About this exercise: This task calls for the lines below starting at the one containing "R57S/P109E is predicted" and ending at the one containing "## I31K/F52L", repeated exactly with both ends kept and pictures left out.

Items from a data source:
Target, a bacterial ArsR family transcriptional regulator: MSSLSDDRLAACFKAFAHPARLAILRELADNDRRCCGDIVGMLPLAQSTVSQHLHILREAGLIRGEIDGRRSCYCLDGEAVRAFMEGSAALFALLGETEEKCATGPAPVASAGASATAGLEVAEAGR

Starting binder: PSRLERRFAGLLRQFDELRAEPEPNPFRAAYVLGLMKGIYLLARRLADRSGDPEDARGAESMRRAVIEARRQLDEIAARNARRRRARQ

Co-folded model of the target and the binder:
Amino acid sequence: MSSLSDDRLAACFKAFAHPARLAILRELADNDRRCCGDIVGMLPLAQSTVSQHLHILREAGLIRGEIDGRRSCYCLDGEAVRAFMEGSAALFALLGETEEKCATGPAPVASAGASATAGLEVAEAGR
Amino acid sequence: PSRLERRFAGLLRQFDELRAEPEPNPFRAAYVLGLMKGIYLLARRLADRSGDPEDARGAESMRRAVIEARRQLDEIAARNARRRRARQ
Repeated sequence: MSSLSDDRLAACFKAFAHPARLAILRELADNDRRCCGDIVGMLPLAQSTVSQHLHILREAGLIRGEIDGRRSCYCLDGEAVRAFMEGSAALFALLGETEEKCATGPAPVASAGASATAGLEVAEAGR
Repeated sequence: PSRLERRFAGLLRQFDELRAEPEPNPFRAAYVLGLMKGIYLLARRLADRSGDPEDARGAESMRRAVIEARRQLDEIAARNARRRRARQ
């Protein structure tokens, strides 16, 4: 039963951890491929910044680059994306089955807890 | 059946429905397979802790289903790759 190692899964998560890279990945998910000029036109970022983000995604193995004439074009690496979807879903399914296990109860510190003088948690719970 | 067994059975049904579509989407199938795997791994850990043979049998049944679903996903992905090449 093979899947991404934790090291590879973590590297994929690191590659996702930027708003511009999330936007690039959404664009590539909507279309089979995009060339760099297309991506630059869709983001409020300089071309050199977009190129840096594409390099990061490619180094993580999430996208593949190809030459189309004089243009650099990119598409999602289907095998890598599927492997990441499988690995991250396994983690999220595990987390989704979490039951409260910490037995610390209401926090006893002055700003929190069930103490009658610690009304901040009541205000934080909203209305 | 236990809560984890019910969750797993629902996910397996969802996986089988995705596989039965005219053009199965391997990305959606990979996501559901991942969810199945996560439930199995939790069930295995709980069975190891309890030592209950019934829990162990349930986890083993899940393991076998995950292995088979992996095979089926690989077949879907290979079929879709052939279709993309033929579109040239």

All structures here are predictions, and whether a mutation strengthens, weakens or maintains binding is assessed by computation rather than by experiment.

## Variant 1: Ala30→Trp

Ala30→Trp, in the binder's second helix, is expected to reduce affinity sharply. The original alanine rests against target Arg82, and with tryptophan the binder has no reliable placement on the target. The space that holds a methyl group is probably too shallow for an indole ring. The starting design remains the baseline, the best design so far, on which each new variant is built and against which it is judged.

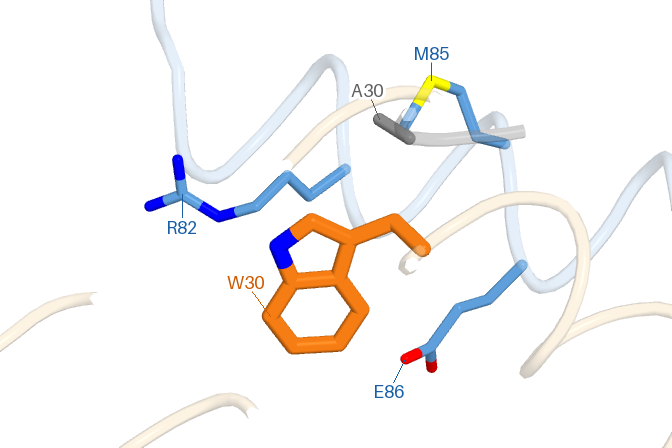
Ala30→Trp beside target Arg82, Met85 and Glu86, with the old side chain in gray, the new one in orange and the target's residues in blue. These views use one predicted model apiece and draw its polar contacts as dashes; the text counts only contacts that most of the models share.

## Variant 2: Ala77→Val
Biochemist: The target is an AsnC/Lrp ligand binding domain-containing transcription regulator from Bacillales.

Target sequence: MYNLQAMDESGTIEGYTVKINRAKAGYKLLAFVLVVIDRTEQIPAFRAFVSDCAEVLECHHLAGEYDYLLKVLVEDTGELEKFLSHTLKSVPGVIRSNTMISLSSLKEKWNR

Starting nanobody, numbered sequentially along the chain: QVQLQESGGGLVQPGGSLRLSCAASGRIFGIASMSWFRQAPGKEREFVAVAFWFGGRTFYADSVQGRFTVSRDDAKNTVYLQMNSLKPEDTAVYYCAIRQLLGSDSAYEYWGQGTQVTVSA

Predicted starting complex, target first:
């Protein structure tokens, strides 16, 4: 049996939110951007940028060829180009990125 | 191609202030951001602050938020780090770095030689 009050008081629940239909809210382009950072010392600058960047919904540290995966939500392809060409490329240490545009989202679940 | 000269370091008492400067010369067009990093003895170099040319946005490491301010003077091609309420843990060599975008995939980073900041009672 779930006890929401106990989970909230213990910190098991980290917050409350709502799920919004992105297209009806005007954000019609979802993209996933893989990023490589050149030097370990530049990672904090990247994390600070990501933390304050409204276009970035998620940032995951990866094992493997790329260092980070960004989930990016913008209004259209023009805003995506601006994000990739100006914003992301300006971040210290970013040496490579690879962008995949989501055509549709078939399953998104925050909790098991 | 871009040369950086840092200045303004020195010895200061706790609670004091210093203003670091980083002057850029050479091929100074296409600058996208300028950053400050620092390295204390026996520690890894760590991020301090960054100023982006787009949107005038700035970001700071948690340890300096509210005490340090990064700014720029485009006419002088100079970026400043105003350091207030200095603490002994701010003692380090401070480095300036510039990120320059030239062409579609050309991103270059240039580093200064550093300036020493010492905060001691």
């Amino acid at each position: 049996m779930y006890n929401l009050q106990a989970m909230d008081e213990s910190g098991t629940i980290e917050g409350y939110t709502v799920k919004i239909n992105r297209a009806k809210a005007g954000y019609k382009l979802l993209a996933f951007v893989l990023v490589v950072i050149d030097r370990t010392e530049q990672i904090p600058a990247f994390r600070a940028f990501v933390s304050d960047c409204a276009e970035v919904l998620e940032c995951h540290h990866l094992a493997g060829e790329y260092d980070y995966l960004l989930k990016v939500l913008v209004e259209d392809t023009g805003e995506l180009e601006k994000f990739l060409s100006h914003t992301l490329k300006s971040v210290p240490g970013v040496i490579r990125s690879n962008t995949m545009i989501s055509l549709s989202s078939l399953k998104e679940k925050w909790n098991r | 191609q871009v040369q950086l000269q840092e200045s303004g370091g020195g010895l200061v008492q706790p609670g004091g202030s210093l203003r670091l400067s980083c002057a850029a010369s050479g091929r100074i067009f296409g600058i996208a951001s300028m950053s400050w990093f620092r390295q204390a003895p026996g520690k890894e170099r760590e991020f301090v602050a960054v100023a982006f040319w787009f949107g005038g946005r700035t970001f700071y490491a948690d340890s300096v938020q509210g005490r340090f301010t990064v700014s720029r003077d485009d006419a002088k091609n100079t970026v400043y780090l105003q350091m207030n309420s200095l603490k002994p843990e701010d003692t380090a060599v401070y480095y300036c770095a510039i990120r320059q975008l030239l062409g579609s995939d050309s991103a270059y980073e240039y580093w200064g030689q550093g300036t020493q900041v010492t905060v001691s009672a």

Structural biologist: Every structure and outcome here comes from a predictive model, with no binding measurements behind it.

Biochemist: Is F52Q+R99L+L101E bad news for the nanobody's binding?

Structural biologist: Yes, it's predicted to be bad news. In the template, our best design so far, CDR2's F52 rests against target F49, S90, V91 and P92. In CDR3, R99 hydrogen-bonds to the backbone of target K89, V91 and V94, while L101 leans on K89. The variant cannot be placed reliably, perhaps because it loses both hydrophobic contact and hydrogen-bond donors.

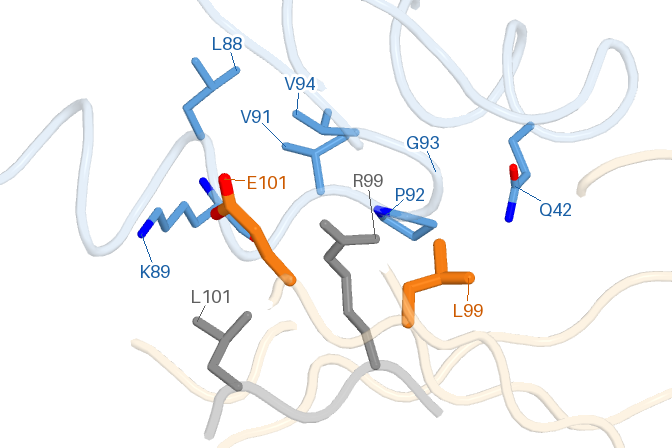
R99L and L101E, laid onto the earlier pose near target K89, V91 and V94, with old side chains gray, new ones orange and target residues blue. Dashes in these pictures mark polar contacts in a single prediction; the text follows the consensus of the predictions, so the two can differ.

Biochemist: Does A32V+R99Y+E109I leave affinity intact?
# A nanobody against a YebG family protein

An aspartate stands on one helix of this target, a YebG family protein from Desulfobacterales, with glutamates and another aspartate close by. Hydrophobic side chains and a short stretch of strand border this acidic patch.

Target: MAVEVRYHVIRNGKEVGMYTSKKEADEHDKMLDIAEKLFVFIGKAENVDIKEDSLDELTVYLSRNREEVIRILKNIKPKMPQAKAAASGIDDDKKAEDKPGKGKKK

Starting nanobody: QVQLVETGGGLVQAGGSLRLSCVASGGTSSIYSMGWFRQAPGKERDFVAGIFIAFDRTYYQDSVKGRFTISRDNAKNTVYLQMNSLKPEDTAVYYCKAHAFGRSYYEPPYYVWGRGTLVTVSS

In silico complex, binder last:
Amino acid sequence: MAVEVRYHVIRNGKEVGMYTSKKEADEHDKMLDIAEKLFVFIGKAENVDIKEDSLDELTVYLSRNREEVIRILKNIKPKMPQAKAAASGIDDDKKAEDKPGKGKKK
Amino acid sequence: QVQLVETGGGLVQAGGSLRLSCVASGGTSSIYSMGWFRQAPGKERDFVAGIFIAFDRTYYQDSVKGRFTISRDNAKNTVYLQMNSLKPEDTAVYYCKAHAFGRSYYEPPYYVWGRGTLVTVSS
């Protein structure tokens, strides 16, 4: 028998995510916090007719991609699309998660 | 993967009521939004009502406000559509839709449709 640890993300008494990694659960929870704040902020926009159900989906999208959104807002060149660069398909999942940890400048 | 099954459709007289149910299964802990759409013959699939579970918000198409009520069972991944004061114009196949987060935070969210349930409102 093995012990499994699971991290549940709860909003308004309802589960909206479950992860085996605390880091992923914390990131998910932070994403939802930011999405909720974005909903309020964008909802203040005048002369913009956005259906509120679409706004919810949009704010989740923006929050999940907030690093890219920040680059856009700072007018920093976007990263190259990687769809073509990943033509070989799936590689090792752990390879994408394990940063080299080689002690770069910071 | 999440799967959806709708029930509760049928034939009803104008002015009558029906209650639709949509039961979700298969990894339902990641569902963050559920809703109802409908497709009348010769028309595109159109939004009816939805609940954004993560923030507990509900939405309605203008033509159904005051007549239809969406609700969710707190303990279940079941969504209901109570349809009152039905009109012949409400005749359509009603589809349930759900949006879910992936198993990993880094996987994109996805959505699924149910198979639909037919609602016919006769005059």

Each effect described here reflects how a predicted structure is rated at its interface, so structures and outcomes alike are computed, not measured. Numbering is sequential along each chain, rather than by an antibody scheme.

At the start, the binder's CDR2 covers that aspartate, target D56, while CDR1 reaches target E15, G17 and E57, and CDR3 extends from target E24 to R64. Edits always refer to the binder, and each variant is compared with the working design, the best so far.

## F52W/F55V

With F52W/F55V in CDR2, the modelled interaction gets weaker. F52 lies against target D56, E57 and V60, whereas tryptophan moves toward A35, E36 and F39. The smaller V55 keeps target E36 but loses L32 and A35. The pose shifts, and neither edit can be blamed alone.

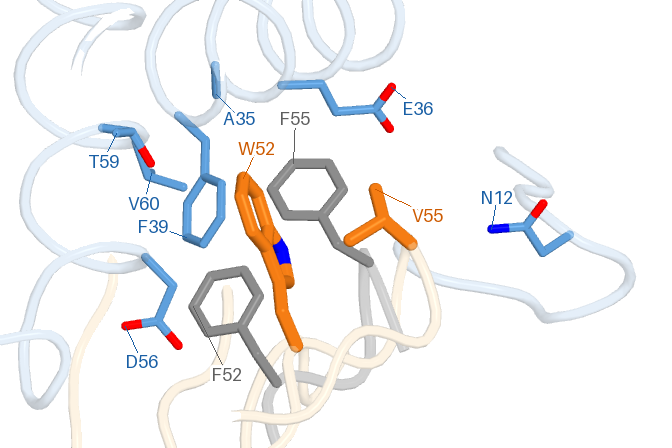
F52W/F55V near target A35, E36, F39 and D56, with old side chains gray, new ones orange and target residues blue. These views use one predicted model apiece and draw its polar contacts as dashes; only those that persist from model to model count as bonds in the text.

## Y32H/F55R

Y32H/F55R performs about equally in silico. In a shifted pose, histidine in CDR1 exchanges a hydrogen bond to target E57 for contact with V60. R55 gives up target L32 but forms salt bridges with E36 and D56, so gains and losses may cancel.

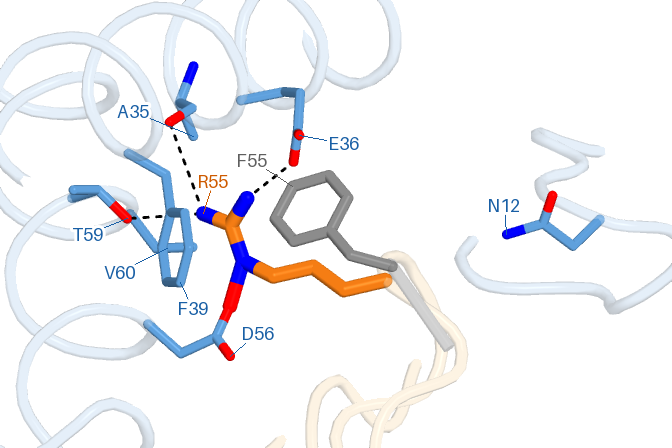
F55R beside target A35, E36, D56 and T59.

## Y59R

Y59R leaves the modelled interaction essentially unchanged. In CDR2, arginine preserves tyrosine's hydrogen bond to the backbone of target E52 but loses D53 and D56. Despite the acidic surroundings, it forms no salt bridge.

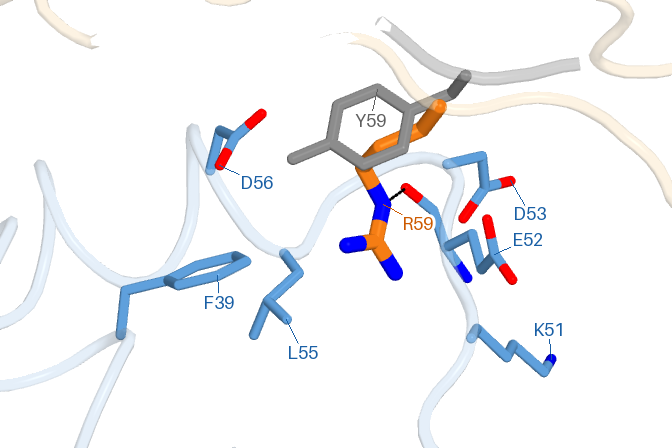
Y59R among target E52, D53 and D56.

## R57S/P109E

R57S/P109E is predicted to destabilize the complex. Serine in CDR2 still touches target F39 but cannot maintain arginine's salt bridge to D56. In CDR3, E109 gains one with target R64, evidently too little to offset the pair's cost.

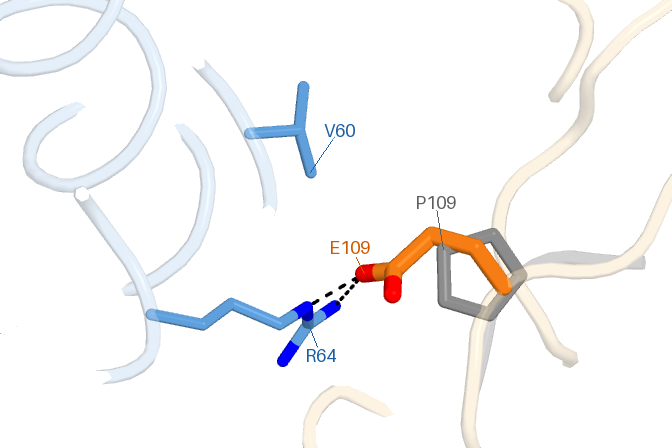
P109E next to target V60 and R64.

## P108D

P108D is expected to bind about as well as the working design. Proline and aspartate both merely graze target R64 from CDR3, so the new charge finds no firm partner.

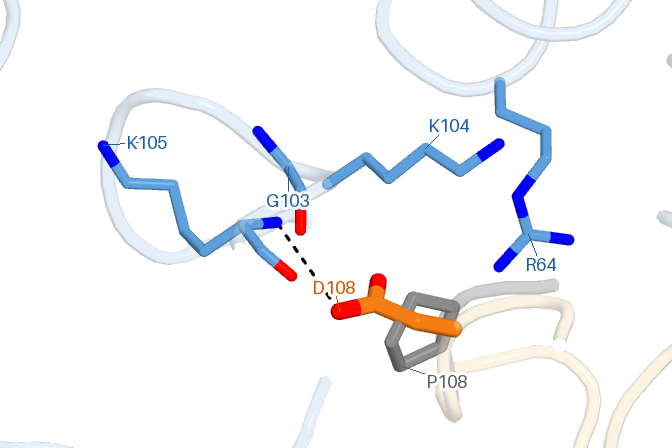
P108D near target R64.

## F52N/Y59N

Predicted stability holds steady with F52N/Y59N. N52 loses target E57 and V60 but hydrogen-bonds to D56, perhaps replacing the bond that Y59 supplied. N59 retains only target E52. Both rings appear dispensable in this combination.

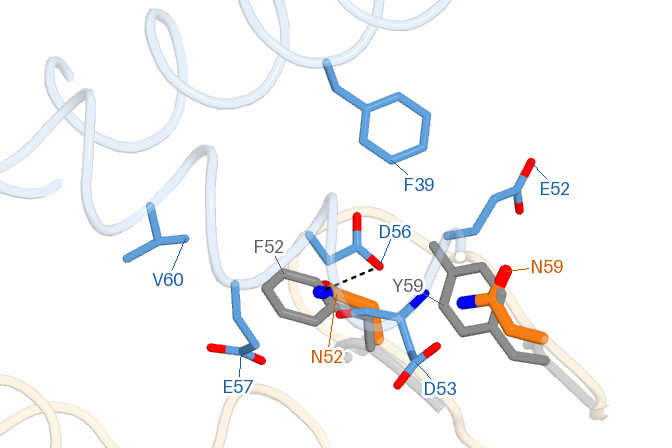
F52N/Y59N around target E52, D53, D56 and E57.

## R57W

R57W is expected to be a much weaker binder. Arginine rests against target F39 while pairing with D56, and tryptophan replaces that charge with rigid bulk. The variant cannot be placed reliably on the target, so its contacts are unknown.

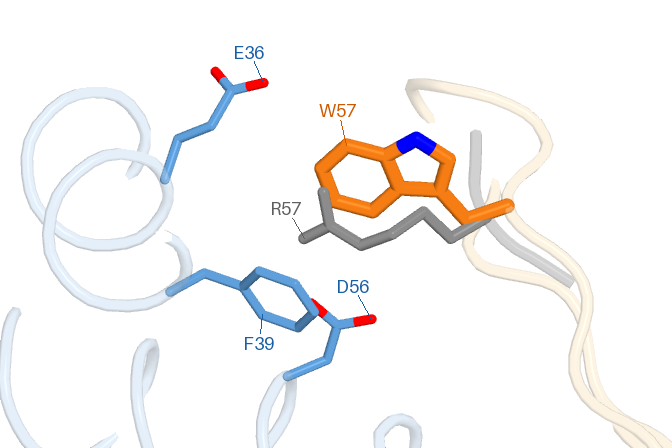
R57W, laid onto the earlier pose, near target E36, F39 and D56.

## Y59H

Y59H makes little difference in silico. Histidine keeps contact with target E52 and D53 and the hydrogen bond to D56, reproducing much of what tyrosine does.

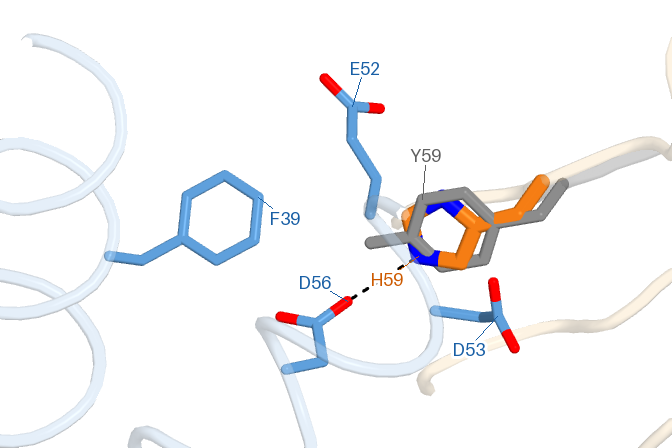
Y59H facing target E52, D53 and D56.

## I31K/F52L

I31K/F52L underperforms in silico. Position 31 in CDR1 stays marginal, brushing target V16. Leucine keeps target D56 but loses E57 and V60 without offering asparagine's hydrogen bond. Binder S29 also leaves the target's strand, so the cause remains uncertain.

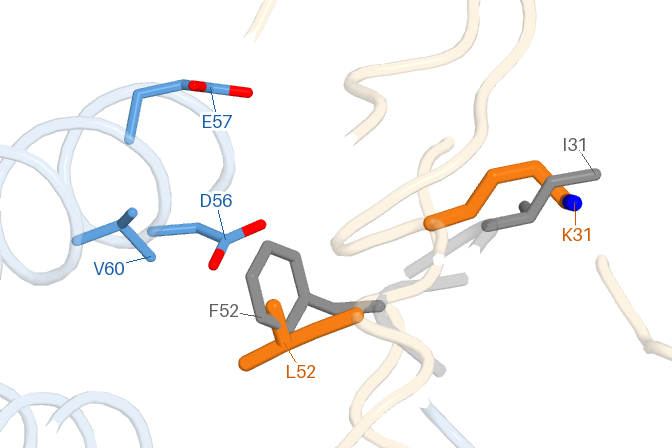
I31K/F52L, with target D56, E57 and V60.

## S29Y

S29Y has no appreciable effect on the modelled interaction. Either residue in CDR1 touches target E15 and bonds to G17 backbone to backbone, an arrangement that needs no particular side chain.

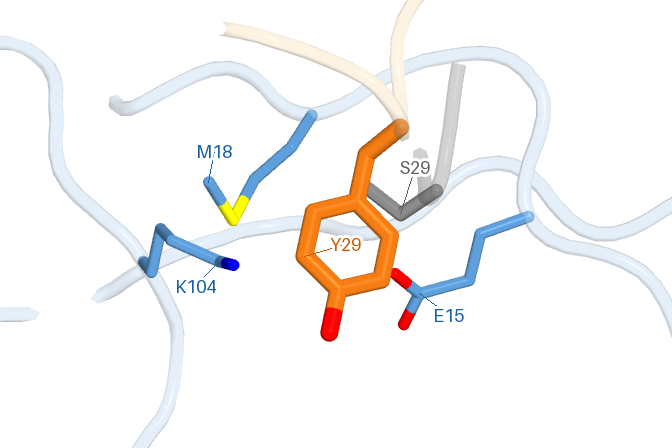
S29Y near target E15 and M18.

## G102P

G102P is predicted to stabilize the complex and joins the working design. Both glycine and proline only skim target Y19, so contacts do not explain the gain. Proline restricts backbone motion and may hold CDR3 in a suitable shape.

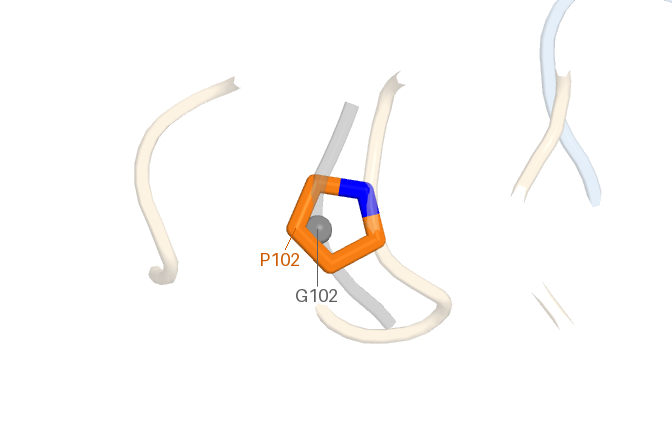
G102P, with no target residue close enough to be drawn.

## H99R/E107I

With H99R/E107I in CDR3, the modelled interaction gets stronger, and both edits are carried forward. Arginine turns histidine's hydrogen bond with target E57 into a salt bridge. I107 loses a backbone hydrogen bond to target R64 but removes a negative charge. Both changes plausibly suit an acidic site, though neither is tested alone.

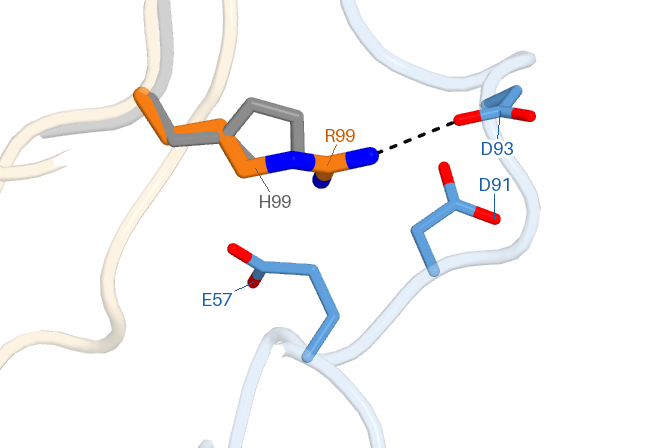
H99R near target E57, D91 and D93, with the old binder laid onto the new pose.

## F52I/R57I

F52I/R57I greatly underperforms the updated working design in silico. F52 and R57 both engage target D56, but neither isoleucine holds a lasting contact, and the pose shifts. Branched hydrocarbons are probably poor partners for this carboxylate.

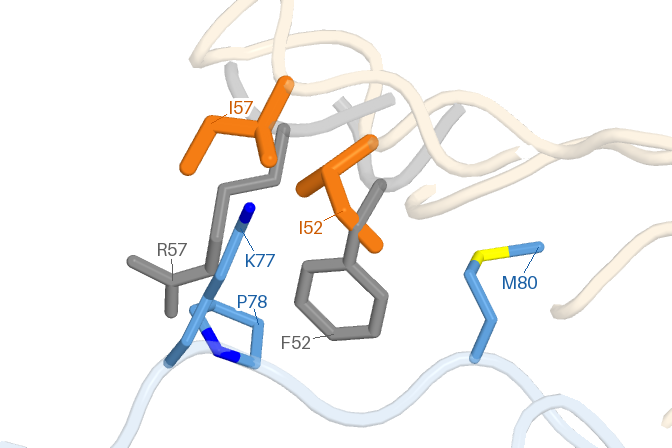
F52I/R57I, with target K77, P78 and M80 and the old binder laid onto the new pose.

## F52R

Task response:
R57S/P109E is predicted to destabilize the complex. Serine in CDR2 still touches target F39 but cannot maintain arginine's salt bridge to D56. In CDR3, E109 gains one with target R64, evidently too little to offset the pair's cost.

P109E next to target V60 and R64.

## P108D

P108D is expected to bind about as well as the working design. Proline and aspartate both merely graze target R64 from CDR3, so the new charge finds no firm partner.

P108D near target R64.

## F52N/Y59N

Predicted stability holds steady with F52N/Y59N. N52 loses target E57 and V60 but hydrogen-bonds to D56, perhaps replacing the bond that Y59 supplied. N59 retains only target E52. Both rings appear dispensable in this combination.

F52N/Y59N around target E52, D53, D56 and E57.

## R57W

R57W is expected to be a much weaker binder. Arginine rests against target F39 while pairing with D56, and tryptophan replaces that charge with rigid bulk. The variant cannot be placed reliably on the target, so its contacts are unknown.

R57W, laid onto the earlier pose, near target E36, F39 and D56.

## Y59H

Y59H makes little difference in silico. Histidine keeps contact with target E52 and D53 and the hydrogen bond to D56, reproducing much of what tyrosine does.

Y59H facing target E52, D53 and D56.

## I31K/F52L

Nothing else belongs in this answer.